Aim of the exercise: Repeat the listing below verbatim, without its images.

-------- Material supplied

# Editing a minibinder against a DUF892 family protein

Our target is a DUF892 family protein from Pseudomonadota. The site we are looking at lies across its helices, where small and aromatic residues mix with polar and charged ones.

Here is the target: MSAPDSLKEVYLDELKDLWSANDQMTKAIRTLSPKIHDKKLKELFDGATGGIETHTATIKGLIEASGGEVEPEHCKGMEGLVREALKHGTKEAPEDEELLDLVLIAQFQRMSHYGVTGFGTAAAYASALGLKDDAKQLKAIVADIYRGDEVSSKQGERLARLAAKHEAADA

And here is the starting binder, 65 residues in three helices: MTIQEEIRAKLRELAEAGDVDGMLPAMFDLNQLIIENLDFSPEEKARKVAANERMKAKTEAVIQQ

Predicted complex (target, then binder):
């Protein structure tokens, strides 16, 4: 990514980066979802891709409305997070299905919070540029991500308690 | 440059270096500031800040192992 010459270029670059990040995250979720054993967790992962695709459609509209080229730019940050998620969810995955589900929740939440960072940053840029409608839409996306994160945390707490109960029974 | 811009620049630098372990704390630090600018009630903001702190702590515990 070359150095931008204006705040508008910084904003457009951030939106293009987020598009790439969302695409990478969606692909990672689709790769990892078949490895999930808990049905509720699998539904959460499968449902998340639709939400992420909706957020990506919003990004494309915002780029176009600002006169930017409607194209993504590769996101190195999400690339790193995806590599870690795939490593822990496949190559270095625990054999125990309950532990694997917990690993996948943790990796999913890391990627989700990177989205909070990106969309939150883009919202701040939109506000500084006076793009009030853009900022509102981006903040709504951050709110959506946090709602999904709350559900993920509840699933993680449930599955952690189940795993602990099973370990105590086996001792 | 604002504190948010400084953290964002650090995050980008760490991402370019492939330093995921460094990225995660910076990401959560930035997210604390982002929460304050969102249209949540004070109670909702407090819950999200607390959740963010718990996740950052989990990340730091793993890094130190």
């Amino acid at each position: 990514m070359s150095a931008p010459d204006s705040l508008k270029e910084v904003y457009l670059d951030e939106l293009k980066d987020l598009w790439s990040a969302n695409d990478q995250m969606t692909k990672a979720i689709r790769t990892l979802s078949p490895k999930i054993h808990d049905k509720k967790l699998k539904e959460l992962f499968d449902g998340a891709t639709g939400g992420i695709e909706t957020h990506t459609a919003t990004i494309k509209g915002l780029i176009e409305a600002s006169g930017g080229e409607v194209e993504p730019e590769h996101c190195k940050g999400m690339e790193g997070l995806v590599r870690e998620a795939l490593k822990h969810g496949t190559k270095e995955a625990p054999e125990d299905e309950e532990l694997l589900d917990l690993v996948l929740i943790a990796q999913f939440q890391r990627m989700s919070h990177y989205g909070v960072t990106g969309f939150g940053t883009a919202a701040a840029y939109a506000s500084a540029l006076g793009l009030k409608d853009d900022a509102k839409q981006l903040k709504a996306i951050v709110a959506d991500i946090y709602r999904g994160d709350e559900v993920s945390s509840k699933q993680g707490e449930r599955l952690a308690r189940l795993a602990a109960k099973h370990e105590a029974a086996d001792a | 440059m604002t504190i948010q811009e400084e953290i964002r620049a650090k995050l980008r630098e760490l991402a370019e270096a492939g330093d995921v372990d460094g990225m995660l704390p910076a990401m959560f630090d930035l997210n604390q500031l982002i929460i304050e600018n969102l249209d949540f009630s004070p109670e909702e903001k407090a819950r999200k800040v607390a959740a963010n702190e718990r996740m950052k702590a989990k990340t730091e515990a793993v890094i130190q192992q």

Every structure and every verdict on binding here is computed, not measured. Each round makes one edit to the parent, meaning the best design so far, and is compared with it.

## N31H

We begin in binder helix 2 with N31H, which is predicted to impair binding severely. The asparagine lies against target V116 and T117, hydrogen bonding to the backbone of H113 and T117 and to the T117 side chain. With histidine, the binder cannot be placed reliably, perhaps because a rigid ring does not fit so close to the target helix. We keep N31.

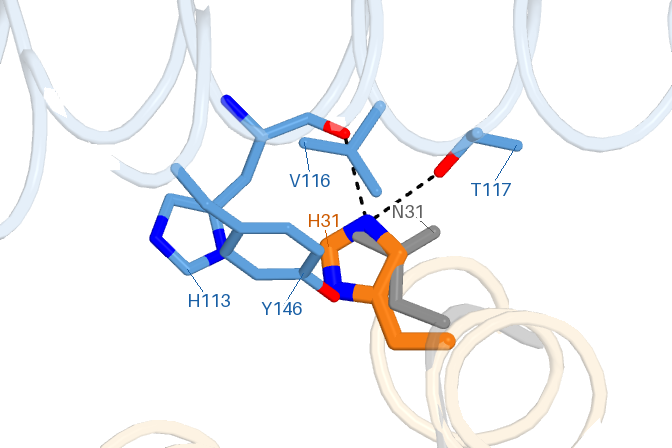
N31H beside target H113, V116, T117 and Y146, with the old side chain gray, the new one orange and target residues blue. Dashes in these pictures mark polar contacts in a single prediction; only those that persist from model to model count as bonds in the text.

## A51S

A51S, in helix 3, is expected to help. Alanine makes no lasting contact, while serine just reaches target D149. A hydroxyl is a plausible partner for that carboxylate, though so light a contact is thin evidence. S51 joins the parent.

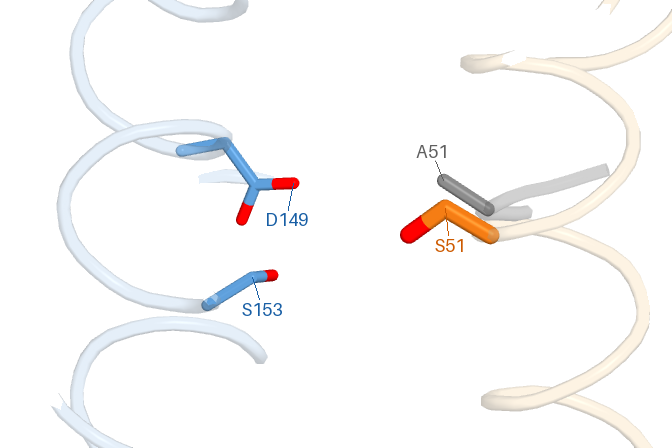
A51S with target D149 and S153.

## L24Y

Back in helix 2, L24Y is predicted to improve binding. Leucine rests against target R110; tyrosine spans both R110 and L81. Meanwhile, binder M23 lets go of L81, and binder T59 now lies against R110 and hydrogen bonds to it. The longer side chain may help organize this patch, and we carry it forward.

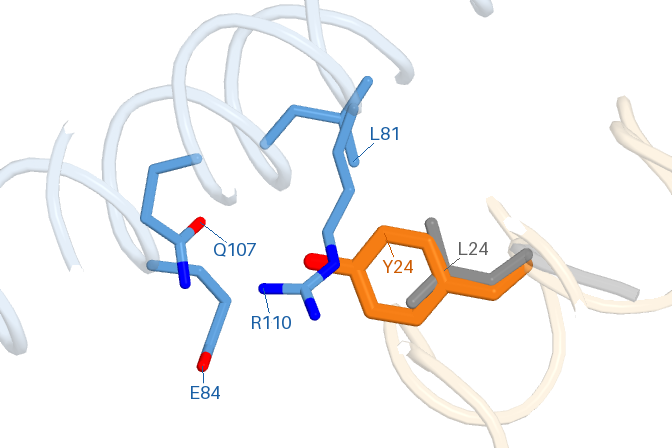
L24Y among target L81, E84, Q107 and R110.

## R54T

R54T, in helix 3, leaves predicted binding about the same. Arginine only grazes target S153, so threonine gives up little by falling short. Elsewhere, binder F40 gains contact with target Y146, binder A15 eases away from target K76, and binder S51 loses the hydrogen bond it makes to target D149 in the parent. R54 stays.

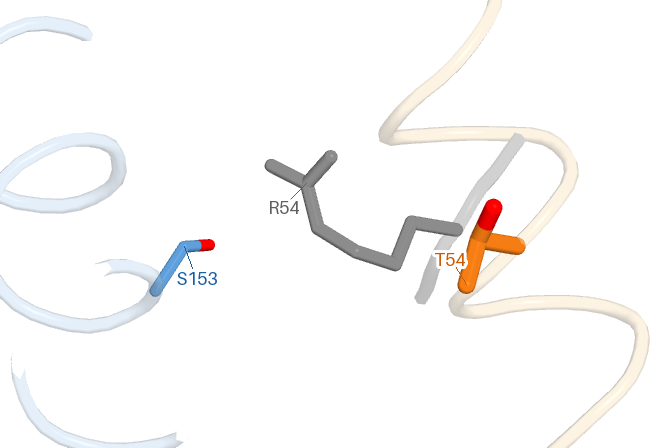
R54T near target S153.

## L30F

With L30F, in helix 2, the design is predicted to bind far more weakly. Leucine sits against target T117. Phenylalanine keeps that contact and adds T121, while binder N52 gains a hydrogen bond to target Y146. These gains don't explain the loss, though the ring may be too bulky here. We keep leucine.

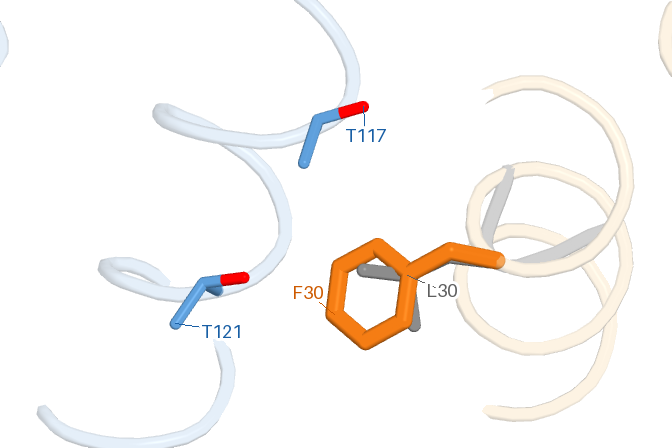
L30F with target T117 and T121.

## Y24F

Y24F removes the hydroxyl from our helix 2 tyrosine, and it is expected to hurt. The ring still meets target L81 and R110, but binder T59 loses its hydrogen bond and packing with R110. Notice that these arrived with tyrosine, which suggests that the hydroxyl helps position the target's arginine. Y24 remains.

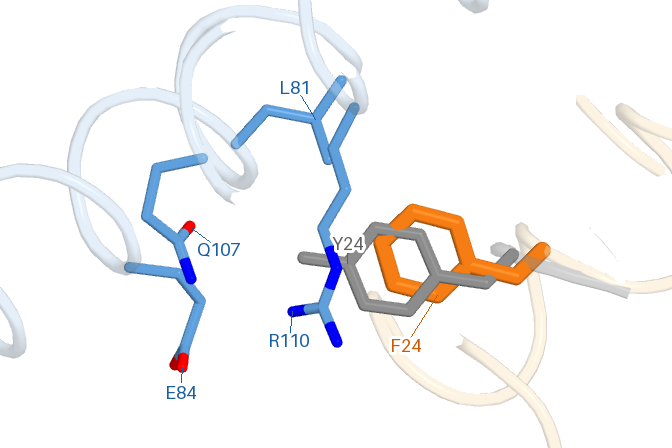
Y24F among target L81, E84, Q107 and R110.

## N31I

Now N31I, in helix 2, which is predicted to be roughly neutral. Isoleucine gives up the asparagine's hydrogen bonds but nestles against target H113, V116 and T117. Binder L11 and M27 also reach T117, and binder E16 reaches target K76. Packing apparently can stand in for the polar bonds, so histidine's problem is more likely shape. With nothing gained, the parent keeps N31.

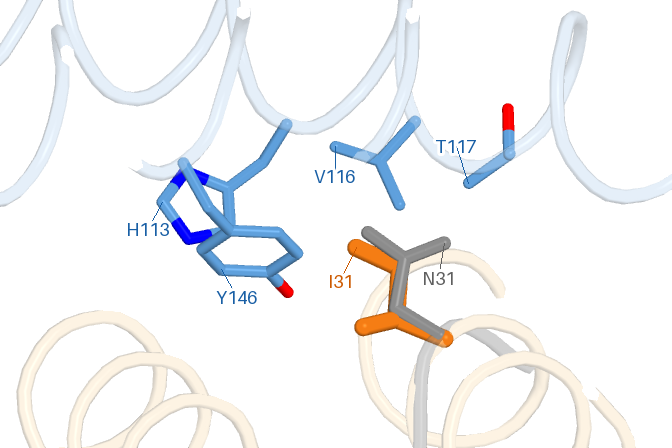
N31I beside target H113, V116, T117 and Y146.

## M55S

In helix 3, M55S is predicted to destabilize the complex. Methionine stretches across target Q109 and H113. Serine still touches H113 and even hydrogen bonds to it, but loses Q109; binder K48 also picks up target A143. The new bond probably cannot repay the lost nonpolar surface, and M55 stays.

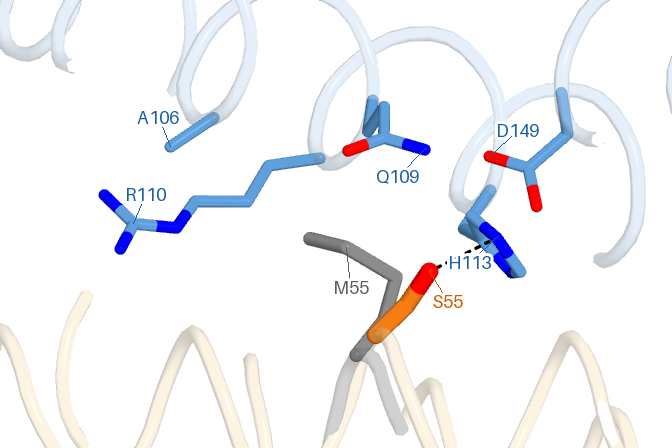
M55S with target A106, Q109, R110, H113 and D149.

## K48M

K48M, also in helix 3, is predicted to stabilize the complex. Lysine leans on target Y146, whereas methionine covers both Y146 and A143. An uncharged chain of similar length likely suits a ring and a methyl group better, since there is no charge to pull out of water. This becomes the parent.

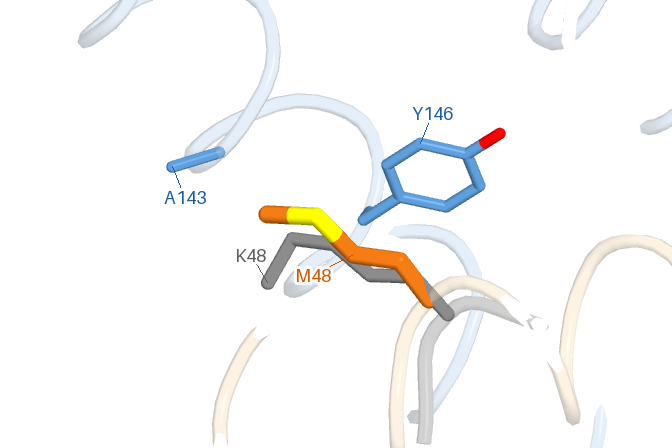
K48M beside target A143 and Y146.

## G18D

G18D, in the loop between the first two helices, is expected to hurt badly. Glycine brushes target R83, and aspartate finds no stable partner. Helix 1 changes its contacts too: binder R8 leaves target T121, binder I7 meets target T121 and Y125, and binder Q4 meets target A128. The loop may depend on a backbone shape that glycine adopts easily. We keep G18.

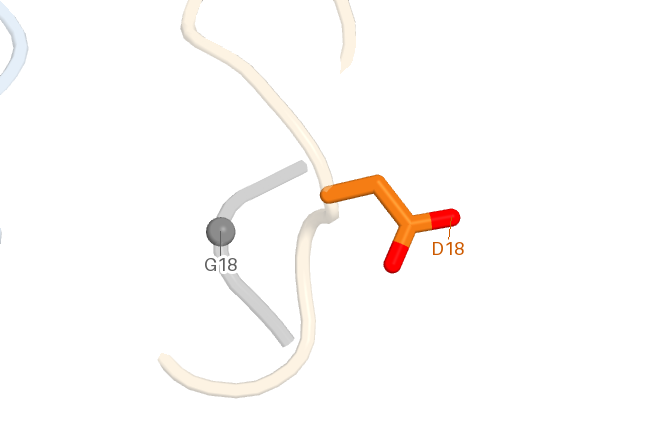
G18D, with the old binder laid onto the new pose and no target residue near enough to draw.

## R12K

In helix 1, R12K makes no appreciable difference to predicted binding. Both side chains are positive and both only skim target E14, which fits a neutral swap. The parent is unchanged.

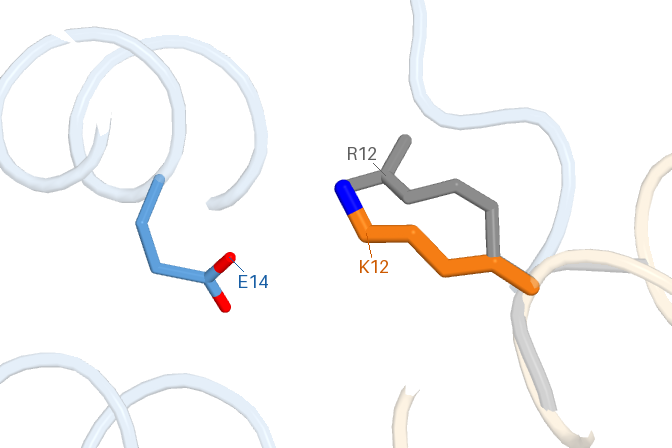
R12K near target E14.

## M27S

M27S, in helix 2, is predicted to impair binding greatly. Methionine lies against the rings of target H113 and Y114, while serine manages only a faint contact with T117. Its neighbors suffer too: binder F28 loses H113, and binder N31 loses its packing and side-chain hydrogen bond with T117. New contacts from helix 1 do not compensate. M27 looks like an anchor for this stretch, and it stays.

----------------

Reply to the task:
# Editing a minibinder against a DUF892 family protein

Our target is a DUF892 family protein from Pseudomonadota. The site we are looking at lies across its helices, where small and aromatic residues mix with polar and charged ones.

Here is the target: MSAPDSLKEVYLDELKDLWSANDQMTKAIRTLSPKIHDKKLKELFDGATGGIETHTATIKGLIEASGGEVEPEHCKGMEGLVREALKHGTKEAPEDEELLDLVLIAQFQRMSHYGVTGFGTAAAYASALGLKDDAKQLKAIVADIYRGDEVSSKQGERLARLAAKHEAADA

And here is the starting binder, 65 residues in three helices: MTIQEEIRAKLRELAEAGDVDGMLPAMFDLNQLIIENLDFSPEEKARKVAANERMKAKTEAVIQQ

Predicted complex (target, then binder):
């Protein structure tokens, strides 16, 4: 990514980066979802891709409305997070299905919070540029991500308690 | 440059270096500031800040192992 010459270029670059990040995250979720054993967790992962695709459609509209080229730019940050998620969810995955589900929740939440960072940053840029409608839409996306994160945390707490109960029974 | 811009620049630098372990704390630090600018009630903001702190702590515990 070359150095931008204006705040508008910084904003457009951030939106293009987020598009790439969302695409990478969606692909990672689709790769990892078949490895999930808990049905509720699998539904959460499968449902998340639709939400992420909706957020990506919003990004494309915002780029176009600002006169930017409607194209993504590769996101190195999400690339790193995806590599870690795939490593822990496949190559270095625990054999125990309950532990694997917990690993996948943790990796999913890391990627989700990177989205909070990106969309939150883009919202701040939109506000500084006076793009009030853009900022509102981006903040709504951050709110959506946090709602999904709350559900993920509840699933993680449930599955952690189940795993602990099973370990105590086996001792 | 604002504190948010400084953290964002650090995050980008760490991402370019492939330093995921460094990225995660910076990401959560930035997210604390982002929460304050969102249209949540004070109670909702407090819950999200607390959740963010718990996740950052989990990340730091793993890094130190």
């Amino acid at each position: 990514m070359s150095a931008p010459d204006s705040l508008k270029e910084v904003y457009l670059d951030e939106l293009k980066d987020l598009w790439s990040a969302n695409d990478q995250m969606t692909k990672a979720i689709r790769t990892l979802s078949p490895k999930i054993h808990d049905k509720k967790l699998k539904e959460l992962f499968d449902g998340a891709t639709g939400g992420i695709e909706t957020h990506t459609a919003t990004i494309k509209g915002l780029i176009e409305a600002s006169g930017g080229e409607v194209e993504p730019e590769h996101c190195k940050g999400m690339e790193g997070l995806v590599r870690e998620a795939l490593k822990h969810g496949t190559k270095e995955a625990p054999e125990d299905e309950e532990l694997l589900d917990l690993v996948l929740i943790a990796q999913f939440q890391r990627m989700s919070h990177y989205g909070v960072t990106g969309f939150g940053t883009a919202a701040a840029y939109a506000s500084a540029l006076g793009l009030k409608d853009d900022a509102k839409q981006l903040k709504a996306i951050v709110a959506d991500i946090y709602r999904g994160d709350e559900v993920s945390s509840k699933q993680g707490e449930r599955l952690a308690r189940l795993a602990a109960k099973h370990e105590a029974a086996d001792a | 440059m604002t504190i948010q811009e400084e953290i964002r620049a650090k995050l980008r630098e760490l991402a370019e270096a492939g330093d995921v372990d460094g990225m995660l704390p910076a990401m959560f630090d930035l997210n604390q500031l982002i929460i304050e600018n969102l249209d949540f009630s004070p109670e909702e903001k407090a819950r999200k800040v607390a959740a963010n702190e718990r996740m950052k702590a989990k990340t730091e515990a793993v890094i130190q192992q």

Every structure and every verdict on binding here is computed, not measured. Each round makes one edit to the parent, meaning the best design so far, and is compared with it.

## N31H

We begin in binder helix 2 with N31H, which is predicted to impair binding severely. The asparagine lies against target V116 and T117, hydrogen bonding to the backbone of H113 and T117 and to the T117 side chain. With histidine, the binder cannot be placed reliably, perhaps because a rigid ring does not fit so close to the target helix. We keep N31.

N31H beside target H113, V116, T117 and Y146, with the old side chain gray, the new one orange and target residues blue. Dashes in these pictures mark polar contacts in a single prediction; only those that persist from model to model count as bonds in the text.

## A51S

A51S, in helix 3, is expected to help. Alanine makes no lasting contact, while serine just reaches target D149. A hydroxyl is a plausible partner for that carboxylate, though so light a contact is thin evidence. S51 joins the parent.

A51S with target D149 and S153.

## L24Y

Back in helix 2, L24Y is predicted to improve binding. Leucine rests against target R110; tyrosine spans both R110 and L81. Meanwhile, binder M23 lets go of L81, and binder T59 now lies against R110 and hydrogen bonds to it. The longer side chain may help organize this patch, and we carry it forward.

L24Y among target L81, E84, Q107 and R110.

## R54T

R54T, in helix 3, leaves predicted binding about the same. Arginine only grazes target S153, so threonine gives up little by falling short. Elsewhere, binder F40 gains contact with target Y146, binder A15 eases away from target K76, and binder S51 loses the hydrogen bond it makes to target D149 in the parent. R54 stays.

R54T near target S153.

## L30F

With L30F, in helix 2, the design is predicted to bind far more weakly. Leucine sits against target T117. Phenylalanine keeps that contact and adds T121, while binder N52 gains a hydrogen bond to target Y146. These gains don't explain the loss, though the ring may be too bulky here. We keep leucine.

L30F with target T117 and T121.

## Y24F

Y24F removes the hydroxyl from our helix 2 tyrosine, and it is expected to hurt. The ring still meets target L81 and R110, but binder T59 loses its hydrogen bond and packing with R110. Notice that these arrived with tyrosine, which suggests that the hydroxyl helps position the target's arginine. Y24 remains.

Y24F among target L81, E84, Q107 and R110.

## N31I

Now N31I, in helix 2, which is predicted to be roughly neutral. Isoleucine gives up the asparagine's hydrogen bonds but nestles against target H113, V116 and T117. Binder L11 and M27 also reach T117, and binder E16 reaches target K76. Packing apparently can stand in for the polar bonds, so histidine's problem is more likely shape. With nothing gained, the parent keeps N31.

N31I beside target H113, V116, T117 and Y146.

## M55S

In helix 3, M55S is predicted to destabilize the complex. Methionine stretches across target Q109 and H113. Serine still touches H113 and even hydrogen bonds to it, but loses Q109; binder K48 also picks up target A143. The new bond probably cannot repay the lost nonpolar surface, and M55 stays.

M55S with target A106, Q109, R110, H113 and D149.

## K48M

K48M, also in helix 3, is predicted to stabilize the complex. Lysine leans on target Y146, whereas methionine covers both Y146 and A143. An uncharged chain of similar length likely suits a ring and a methyl group better, since there is no charge to pull out of water. This becomes the parent.

K48M beside target A143 and Y146.

## G18D

G18D, in the loop between the first two helices, is expected to hurt badly. Glycine brushes target R83, and aspartate finds no stable partner. Helix 1 changes its contacts too: binder R8 leaves target T121, binder I7 meets target T121 and Y125, and binder Q4 meets target A128. The loop may depend on a backbone shape that glycine adopts easily. We keep G18.

G18D, with the old binder laid onto the new pose and no target residue near enough to draw.

## R12K

In helix 1, R12K makes no appreciable difference to predicted binding. Both side chains are positive and both only skim target E14, which fits a neutral swap. The parent is unchanged.

R12K near target E14.

## M27S

M27S, in helix 2, is predicted to impair binding greatly. Methionine lies against the rings of target H113 and Y114, while serine manages only a faint contact with T117. Its neighbors suffer too: binder F28 loses H113, and binder N31 loses its packing and side-chain hydrogen bond with T117. New contacts from helix 1 do not compensate. M27 looks like an anchor for this stretch, and it stays.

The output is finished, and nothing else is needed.